WHAT THE TASK ASKS =
Go through the records and report each line in which the word "replaces" occurs.

DATA RECORDS =
------------------------------------------------------------------------

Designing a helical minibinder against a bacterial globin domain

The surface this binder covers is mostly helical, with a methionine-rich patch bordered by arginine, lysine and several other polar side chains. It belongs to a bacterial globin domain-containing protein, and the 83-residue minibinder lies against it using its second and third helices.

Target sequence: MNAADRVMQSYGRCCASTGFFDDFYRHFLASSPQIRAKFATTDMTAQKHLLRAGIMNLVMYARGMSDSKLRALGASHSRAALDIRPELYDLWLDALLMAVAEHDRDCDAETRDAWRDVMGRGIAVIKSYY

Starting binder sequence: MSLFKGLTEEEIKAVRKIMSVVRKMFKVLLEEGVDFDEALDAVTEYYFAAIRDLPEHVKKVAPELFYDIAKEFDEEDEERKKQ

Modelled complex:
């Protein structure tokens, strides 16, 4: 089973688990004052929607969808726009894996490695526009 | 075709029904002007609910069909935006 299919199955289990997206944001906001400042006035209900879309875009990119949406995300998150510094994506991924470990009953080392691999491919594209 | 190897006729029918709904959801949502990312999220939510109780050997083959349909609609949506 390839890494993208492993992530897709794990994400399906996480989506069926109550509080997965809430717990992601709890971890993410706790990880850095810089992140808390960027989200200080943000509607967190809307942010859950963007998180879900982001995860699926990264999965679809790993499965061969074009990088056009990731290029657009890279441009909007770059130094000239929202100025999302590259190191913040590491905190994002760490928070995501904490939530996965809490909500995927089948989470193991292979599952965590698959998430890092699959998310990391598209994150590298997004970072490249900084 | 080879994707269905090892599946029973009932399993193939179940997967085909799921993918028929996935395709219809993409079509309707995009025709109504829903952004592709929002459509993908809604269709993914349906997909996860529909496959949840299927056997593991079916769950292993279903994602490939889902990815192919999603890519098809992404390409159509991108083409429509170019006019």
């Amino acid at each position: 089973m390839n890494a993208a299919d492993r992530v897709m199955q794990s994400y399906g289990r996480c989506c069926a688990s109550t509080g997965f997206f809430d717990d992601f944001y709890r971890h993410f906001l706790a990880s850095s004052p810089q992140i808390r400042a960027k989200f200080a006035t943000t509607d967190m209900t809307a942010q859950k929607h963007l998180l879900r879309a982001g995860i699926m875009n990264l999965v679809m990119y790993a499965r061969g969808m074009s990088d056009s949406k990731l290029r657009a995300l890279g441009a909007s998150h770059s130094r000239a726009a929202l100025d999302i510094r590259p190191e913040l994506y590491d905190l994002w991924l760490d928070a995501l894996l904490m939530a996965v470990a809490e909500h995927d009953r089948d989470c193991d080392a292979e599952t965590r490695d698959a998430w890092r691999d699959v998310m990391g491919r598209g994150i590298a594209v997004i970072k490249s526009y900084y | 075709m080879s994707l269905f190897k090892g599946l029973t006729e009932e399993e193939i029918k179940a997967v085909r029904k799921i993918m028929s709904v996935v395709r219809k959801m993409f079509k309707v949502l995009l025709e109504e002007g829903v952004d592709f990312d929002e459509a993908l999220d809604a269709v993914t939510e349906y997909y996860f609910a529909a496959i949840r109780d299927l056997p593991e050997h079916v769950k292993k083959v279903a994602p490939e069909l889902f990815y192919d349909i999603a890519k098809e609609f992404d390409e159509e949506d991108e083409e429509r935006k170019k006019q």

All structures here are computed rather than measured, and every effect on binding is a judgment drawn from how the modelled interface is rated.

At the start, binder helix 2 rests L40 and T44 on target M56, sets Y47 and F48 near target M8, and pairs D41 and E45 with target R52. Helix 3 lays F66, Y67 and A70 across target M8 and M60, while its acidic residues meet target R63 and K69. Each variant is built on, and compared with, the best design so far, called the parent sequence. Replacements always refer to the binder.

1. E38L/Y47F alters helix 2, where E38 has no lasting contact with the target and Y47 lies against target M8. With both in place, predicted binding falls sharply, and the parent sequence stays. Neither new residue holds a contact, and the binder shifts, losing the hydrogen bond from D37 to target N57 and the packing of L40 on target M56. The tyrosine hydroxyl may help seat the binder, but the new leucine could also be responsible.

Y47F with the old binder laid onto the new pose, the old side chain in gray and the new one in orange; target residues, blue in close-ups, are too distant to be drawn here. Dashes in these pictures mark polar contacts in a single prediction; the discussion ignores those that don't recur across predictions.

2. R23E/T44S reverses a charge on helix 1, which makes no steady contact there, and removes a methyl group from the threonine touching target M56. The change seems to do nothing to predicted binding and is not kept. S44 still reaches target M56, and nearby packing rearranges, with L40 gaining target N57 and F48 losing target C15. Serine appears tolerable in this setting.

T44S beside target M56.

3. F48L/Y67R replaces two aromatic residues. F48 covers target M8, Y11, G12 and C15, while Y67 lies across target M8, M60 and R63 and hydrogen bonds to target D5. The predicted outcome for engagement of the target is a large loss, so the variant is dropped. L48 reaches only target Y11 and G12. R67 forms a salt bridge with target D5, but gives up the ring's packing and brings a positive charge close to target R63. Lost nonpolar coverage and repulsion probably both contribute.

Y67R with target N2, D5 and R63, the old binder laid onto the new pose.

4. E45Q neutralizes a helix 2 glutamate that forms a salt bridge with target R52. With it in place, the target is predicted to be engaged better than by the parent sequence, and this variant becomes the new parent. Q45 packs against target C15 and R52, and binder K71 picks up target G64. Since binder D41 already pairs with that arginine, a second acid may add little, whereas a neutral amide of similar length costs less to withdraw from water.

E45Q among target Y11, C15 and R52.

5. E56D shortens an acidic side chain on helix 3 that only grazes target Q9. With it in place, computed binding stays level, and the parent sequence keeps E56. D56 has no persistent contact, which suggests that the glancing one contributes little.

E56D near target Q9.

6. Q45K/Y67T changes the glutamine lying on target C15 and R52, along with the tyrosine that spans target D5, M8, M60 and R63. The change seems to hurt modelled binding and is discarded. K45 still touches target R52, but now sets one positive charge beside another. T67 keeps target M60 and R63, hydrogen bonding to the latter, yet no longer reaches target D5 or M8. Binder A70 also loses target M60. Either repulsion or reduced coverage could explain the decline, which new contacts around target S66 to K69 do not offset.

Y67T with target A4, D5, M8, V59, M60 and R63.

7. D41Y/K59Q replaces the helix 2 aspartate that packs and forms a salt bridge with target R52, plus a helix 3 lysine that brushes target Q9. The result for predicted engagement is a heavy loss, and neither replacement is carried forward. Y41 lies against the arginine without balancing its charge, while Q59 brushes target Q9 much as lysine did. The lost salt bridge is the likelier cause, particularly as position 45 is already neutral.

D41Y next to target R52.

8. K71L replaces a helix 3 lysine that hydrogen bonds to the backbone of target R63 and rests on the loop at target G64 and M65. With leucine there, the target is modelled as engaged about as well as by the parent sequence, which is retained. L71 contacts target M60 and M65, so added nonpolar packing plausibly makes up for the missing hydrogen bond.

------------------------------------------------------------------------

RESPONSE AREA =
3. F48L/Y67R replaces two aromatic residues. F48 covers target M8, Y11, G12 and C15, while Y67 lies across target M8, M60 and R63 and hydrogen bonds to target D5. The predicted outcome for engagement of the target is a large loss, so the variant is dropped. L48 reaches only target Y11 and G12. R67 forms a salt bridge with target D5, but gives up the ring's packing and brings a positive charge close to target R63. Lost nonpolar coverage and repulsion probably both contribute.
7. D41Y/K59Q replaces the helix 2 aspartate that packs and forms a salt bridge with target R52, plus a helix 3 lysine that brushes target Q9. The result for predicted engagement is a heavy loss, and neither replacement is carried forward. Y41 lies against the arginine without balancing its charge, while Q59 brushes target Q9 much as lysine did. The lost salt bridge is the likelier cause, particularly as position 45 is already neutral.
8. K71L replaces a helix 3 lysine that hydrogen bonds to the backbone of target R63 and rests on the loop at target G64 and M65. With leucine there, the target is modelled as engaged about as well as by the parent sequence, which is retained. L71 contacts target M60 and M65, so added nonpolar packing plausibly makes up for the missing hydrogen bond.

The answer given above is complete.